Der Schlichterspruch für die ostdeutsche Baubranche ist am Donnerstag sehr unterschiedlich bewertet worden. Während die IG Bauen-Agrar-Umwelt (IG BAU) und der Bauindustrieverband den Tarifkompromiss alles in allem begrüßten, meinte die Fachgemeinschaft Bau in Berlin-Brandenburg, der Schlichtungsspruch "bedroht mittelständische Existenzen und vernichtet Arbeitsplätze". Der Schlichter Heiner Geißler hatte nach rund 15-stündigen Verhandlungen am frühen Donnerstagmorgen einen Kompromiss für die 325 000 ostdeutschen Bauarbeitnehmer vorgelegt, der von Arbeitgebern und Arbeitnehmern mehrheitlich (Stimmenverhältnis 6 zu 3) akzeptiert wurde. Danach wird der Mindestlohn wie in den alten Bundesländern zum 1. September um zwei Prozent auf 16,60 Mark und ein Jahr später um 1,4 Prozent auf 16,87 Mark angehoben. In Westdeutschland liegt der Mindestlohn von September an bei 18,87 Mark. Die Tariflöhne werden in diesem Jahr nicht erhöht, zum 1. April 2001 ist eine Lohnerhöhung um 1,4 Prozent vorgesehen, Azubis bekommen zwei Monate später 1,4 Prozent mehr Lohn.

Geißlers Schlichterspruch sieht ferner eine Aufstockung des Urlaubsgeldes um fünf auf 30 Prozent zum 1. Januar kommenden Jahres vor. Schließlich soll ab April nächsten Jahres eine tarifliche Zusatzrente eingeführt werden, an der sich die Arbeitnehmer mit sechs und die Arbeitgeber mit 20 Mark monatlich beteiligen. Der Bauindustrieverband betonte in einer Stellungnahme die Vereinbarung zur flexiblen Arbeitszeit. Danach können künftig auch Unternehmen, die nur Mindestlöhne zahlen, über einen längeren Zeitraum Arbeitszeitkonten anlegen dürfen.
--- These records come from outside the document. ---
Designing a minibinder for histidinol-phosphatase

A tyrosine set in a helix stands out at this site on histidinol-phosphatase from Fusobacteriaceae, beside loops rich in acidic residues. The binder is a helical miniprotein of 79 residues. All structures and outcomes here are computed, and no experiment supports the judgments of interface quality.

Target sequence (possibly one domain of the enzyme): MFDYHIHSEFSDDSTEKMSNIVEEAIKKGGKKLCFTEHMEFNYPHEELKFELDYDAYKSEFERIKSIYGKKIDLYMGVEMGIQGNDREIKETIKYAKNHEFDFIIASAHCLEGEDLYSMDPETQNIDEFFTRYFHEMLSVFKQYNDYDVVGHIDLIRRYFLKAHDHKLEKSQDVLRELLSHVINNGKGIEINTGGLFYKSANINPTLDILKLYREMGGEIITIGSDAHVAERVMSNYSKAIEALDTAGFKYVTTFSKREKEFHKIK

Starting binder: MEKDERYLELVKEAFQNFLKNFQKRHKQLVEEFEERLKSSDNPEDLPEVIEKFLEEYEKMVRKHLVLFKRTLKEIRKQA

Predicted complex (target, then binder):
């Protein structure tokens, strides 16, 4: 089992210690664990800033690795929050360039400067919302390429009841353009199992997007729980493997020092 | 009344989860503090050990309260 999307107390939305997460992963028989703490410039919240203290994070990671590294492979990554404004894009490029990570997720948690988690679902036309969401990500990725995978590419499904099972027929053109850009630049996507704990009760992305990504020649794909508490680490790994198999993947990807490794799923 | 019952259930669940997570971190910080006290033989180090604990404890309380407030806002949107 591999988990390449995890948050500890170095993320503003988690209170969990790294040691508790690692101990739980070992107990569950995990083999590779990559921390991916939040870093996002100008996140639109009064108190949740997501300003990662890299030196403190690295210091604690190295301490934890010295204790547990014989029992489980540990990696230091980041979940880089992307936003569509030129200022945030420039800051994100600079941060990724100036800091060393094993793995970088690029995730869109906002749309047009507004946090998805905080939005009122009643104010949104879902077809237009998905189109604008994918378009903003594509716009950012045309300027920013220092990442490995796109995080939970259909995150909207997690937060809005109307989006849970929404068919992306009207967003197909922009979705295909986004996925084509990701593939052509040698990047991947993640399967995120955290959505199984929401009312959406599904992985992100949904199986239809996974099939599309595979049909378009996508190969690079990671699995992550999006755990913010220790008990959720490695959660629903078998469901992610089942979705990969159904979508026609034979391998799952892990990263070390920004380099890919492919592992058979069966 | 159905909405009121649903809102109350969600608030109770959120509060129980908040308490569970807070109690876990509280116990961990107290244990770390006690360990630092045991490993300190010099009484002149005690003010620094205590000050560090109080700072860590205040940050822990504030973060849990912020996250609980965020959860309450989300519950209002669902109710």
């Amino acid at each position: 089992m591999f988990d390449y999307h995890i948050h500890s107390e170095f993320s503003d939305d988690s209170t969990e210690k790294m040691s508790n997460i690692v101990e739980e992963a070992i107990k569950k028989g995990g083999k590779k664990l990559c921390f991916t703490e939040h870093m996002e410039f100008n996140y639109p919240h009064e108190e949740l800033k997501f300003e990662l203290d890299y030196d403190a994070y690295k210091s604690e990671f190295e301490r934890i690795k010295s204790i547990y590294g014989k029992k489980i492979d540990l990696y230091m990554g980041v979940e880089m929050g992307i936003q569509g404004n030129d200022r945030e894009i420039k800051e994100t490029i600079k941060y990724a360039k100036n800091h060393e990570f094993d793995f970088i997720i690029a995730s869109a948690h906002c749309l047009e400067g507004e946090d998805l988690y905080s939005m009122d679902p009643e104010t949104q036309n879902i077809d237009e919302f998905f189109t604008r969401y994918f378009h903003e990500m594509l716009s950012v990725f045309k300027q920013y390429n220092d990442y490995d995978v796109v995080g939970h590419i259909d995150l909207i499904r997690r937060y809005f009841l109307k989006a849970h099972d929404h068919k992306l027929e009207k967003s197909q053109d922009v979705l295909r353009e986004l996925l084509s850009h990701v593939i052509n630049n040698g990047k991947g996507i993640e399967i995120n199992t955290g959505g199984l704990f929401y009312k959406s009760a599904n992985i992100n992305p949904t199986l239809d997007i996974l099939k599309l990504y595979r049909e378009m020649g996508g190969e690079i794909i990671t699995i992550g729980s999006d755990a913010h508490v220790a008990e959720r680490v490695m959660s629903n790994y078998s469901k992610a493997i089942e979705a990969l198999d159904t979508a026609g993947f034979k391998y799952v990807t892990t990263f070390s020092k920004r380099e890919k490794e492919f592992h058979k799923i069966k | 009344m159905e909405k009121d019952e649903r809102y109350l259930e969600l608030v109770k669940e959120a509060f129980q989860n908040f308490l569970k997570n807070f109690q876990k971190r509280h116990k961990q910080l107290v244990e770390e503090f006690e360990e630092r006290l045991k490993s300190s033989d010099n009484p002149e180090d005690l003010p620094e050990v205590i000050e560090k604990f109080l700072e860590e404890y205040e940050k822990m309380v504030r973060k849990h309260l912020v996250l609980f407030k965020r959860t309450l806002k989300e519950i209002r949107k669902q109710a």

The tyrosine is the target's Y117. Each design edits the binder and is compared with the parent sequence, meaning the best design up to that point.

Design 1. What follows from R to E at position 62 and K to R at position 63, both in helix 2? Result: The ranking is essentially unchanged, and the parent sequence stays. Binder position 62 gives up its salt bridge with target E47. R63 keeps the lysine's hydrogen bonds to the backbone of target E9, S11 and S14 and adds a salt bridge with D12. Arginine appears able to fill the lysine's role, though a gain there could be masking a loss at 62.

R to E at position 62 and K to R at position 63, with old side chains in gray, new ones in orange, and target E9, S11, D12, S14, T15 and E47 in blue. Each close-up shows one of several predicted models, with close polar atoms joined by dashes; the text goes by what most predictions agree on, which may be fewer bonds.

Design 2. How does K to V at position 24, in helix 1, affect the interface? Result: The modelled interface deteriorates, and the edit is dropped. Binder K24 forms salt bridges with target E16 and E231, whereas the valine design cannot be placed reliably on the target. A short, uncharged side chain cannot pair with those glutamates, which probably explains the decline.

Der IG-BAU-Vorsitzende von Berlin und Brandenburg, Klaus Pankau, sagte dazu, man habe "nur schweren Herzens zugestimmt, weil sonst der Mindestlohn kaputtgegangen wäre". Das Problem von Arbeitszeitkonten bei Mindestlöhnern liegt Pankau zufolge darin, dass auf dem Papier zwar der vorgeschriebene Mindestlohn gezahlt wird, tatsächlich die Beschäftigten aber viel mehr Stunden gearbeitet haben als ausgewiesen. Um diesen Mißbrauch einzuschränken, müssen die Unternehmen, die nur Mindestlöhne zahlen und gleichzeitig Arbeitszeitkonten anlegen, dieses den Tarifparteien melden sowie die Lohnabrechnungen dokumentieren. Pankau zufolge arbeiten - je nach Region - zwischen acht und zwölf Prozent der ostdeutschen Bauarbeiter zu Mindestlöhnen. Der Gewerkschaftschef zeigte sich überzeugt davon, dass für die tarifliche Zusatzrente, die Erhöhung des Mindestlohns und das zusätzlich Urlaubsgeld die Allgemeinverbindlichkeit erklärt werde.

Für diesen Fall behält sich die Fachgemeinschaft Bau gerichtliche Schritte vor. In einer Stellungnahme meinte der Verband, "mit der beabsichtigten Anhebung des Mindestlohns tun die Arbeitgeberverbände einen weiteren Schritt zu ihrer eigenen Abschaffung". Viele Betriebe könnten aus wirtschaftlichen Gründen schon den derzeit bestehenden Mindestlohn kaum zahlen. Mit der Zustimmung zum Schlichterspruch "erreichten die Tarifvertragsparteien, was nicht beabsichtigt war: Der Flächentarifvertrag in Ostdeutschland wird Schritt für Schritt beseitigt."